Restaurant Pricing in the Time of Corona

“Should I take price?” has been the primary question from our restaurant clients of late. Our answer, surprisingly, remains the same now as it was pre-COVID: “That depends.”

We remain in the midst of the greatest challenge the restaurant industry has ever faced. Yet we also have a better understanding of the mountain in front of us. Life is not going back to pre-COVID normal. The dining experience has changed for the short-term, likely for the long-term and, potentially, forever. It’s time, then, to start planning for success in a new environment. And that means looking at menu design and pricing in new ways.

Here, RMS Vice Presidents Dora Furman, Chris Norton and Justin Pridon share how assessing customer sensitivity and pricing has changed in the time of coronavirus.

It’s a crisis. You can still consider raising prices.

You are conscious of the pain many of your guests are experiencing. That’s a good thing. Yet your brand is likely experiencing pain, too. Traffic is down. Costs are up — a result of labor, additional safety and health equipment and processes, new delivery/distribution channels and supply chain issues, to name just a few. 

“Now more than ever,” said RMS VP Chris Norton, “restaurant brands are in a pressure cooker.”

Yet, he warns against trying to mitigate 100% of cost pressures with increased prices.

“When we get down to the granular level – per ticket, per store, per market – and look at offsetting additional costs with price, it becomes very clear that it would be impossible to do; the overall price impact would be just too high for customers to pay.”

A pandemic is a new situation, he goes on to say, but brands shouldn’t toss all their past planning. “For many of our clients, it’s been as long as 7-8 months since they’ve made price adjustments, which means they could be 1-2 pricing rounds behind their normal schedule.”

“We might advise taking a little less price than in the past,” said Norton. “But we are working with clients to look at real cost pressures, find a safe pricing approach and, most importantly, keep the doors open.”

Consider raising prices, but with different considerations. 

Everything about how guests interact with restaurants has changed.

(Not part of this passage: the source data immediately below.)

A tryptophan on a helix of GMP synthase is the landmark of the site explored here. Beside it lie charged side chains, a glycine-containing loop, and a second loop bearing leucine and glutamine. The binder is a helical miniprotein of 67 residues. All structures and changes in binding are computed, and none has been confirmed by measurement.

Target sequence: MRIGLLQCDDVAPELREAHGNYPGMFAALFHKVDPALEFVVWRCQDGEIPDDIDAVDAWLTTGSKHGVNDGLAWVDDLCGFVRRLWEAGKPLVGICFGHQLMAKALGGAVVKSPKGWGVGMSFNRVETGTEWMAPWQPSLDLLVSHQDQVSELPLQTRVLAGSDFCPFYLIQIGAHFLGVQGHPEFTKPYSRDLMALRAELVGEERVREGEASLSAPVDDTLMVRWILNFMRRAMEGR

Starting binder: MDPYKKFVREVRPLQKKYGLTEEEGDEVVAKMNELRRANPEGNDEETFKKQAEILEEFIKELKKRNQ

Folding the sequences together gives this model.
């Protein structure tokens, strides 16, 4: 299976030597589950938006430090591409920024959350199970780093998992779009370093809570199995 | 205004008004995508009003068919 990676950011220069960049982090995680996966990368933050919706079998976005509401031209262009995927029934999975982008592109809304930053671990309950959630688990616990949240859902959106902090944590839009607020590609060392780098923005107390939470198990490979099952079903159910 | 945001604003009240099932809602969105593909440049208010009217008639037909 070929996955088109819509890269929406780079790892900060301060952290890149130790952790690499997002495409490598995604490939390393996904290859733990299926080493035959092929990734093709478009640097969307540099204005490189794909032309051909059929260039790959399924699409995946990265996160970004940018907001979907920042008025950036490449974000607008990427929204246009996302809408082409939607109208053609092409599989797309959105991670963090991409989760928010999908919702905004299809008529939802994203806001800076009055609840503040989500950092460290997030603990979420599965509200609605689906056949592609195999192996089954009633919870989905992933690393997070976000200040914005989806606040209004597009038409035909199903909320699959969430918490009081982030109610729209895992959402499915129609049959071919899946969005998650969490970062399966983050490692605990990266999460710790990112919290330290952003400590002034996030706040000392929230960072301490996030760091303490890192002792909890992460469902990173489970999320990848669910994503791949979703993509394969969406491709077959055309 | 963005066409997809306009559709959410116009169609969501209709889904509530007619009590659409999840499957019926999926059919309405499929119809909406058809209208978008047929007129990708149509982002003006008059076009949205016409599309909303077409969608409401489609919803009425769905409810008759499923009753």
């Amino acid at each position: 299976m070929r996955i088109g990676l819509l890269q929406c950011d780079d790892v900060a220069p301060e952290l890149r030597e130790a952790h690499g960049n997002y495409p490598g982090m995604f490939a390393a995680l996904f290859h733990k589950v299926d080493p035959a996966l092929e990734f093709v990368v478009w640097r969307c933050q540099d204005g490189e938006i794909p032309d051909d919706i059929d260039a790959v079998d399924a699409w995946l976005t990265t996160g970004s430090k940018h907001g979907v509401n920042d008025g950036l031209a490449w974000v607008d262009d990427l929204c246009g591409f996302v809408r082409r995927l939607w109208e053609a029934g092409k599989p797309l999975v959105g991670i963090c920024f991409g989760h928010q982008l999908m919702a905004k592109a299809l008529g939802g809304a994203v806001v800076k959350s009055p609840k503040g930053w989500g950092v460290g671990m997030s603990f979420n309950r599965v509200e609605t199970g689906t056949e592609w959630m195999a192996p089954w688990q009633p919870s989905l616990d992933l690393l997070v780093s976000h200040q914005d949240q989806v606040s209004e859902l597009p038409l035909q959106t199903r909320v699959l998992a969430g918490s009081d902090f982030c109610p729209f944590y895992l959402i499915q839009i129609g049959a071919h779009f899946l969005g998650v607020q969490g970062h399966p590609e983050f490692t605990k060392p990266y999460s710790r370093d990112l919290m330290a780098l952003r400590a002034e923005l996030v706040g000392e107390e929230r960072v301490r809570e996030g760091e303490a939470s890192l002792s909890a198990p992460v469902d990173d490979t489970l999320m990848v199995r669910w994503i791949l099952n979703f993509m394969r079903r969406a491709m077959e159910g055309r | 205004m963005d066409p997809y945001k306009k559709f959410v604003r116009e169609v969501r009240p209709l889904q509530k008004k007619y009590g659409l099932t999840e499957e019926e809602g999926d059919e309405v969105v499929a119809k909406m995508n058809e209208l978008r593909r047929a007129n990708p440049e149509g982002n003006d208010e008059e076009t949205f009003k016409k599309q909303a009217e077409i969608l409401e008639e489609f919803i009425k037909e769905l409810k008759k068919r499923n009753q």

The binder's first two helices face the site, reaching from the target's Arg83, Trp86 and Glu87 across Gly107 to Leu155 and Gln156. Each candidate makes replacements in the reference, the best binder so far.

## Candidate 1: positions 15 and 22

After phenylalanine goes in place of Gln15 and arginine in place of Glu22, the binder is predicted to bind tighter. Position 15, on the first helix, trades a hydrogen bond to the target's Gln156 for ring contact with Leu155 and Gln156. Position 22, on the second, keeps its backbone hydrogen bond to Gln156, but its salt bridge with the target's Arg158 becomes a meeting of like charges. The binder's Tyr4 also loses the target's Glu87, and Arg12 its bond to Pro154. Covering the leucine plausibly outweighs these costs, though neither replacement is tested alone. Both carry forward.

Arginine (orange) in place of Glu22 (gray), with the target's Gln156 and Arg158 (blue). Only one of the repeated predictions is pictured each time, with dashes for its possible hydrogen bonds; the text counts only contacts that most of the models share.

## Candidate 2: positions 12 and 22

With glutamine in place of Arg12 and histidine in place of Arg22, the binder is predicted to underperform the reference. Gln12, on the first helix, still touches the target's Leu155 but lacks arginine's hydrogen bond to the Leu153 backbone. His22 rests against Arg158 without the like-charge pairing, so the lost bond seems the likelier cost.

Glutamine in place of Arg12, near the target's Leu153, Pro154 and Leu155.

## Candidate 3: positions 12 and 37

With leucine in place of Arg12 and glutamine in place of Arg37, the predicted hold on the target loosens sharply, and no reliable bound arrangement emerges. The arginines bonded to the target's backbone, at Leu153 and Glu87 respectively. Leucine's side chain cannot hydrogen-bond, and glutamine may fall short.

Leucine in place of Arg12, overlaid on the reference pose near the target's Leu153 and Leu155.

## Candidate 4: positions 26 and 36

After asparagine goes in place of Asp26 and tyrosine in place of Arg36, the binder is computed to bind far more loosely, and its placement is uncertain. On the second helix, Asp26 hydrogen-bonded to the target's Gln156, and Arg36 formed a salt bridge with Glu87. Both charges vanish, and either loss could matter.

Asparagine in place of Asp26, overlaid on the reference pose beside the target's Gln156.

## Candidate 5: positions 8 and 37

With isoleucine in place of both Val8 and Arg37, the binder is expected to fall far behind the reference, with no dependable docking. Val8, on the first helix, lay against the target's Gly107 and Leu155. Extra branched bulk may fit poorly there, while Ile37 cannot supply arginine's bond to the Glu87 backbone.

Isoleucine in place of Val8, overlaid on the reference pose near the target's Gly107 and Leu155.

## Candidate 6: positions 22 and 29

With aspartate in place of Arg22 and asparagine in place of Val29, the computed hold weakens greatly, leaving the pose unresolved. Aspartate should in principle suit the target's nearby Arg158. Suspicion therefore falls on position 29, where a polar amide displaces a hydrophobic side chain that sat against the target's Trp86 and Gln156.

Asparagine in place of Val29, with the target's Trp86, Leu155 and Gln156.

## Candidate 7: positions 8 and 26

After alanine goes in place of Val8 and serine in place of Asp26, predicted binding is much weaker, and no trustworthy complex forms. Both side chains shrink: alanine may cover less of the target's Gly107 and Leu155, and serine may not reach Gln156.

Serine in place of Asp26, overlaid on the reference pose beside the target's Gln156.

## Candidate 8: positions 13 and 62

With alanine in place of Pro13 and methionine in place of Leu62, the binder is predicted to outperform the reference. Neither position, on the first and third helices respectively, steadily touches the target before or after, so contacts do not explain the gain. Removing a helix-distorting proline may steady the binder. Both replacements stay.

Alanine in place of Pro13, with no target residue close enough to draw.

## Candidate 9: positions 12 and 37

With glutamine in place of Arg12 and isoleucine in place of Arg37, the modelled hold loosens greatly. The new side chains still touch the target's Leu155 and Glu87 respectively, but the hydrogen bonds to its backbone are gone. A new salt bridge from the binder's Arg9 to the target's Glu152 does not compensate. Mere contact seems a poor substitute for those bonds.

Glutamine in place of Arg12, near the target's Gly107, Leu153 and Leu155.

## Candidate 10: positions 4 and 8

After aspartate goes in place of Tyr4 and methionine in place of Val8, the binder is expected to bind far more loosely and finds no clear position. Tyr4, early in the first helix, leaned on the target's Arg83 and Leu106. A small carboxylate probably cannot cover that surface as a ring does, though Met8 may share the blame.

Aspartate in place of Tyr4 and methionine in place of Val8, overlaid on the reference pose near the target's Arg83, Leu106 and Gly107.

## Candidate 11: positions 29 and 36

  • Occasions are different — as evidenced by our recent consumer survey that shows 33% of respondents have changed their breakfast habits, and 44% have changed lunch habits.
  • Channels are different. Dine-in traffic is still down as much as 65-70% YOY for some brands, while drive-thru traffic soared to 20% growth YOY for some weeks (as outlined in our weekly Impact Reports).
  • Ordering behavior is different. What guests order, for whom and how have all changed. Group or family orders, picked up curbside, have replaced a family night out, for example. And while traffic might be down, check size is growing to meet the new occasion. In fact, we’ve seen checks below $10 on the decline, while checks totaling $15 and above have grown rapidly.

RMS VP Dora Furman said her team is leaving no data point unexamined. “We used to predict the future based on past performance,” she said. “The restaurant industry is no doubt experiencing a situation without modern precedent, but we still rely heavily on our many years of experience and lean into all the data and assessment tools we have, including new ones added during the pandemic as we plan for the future.” 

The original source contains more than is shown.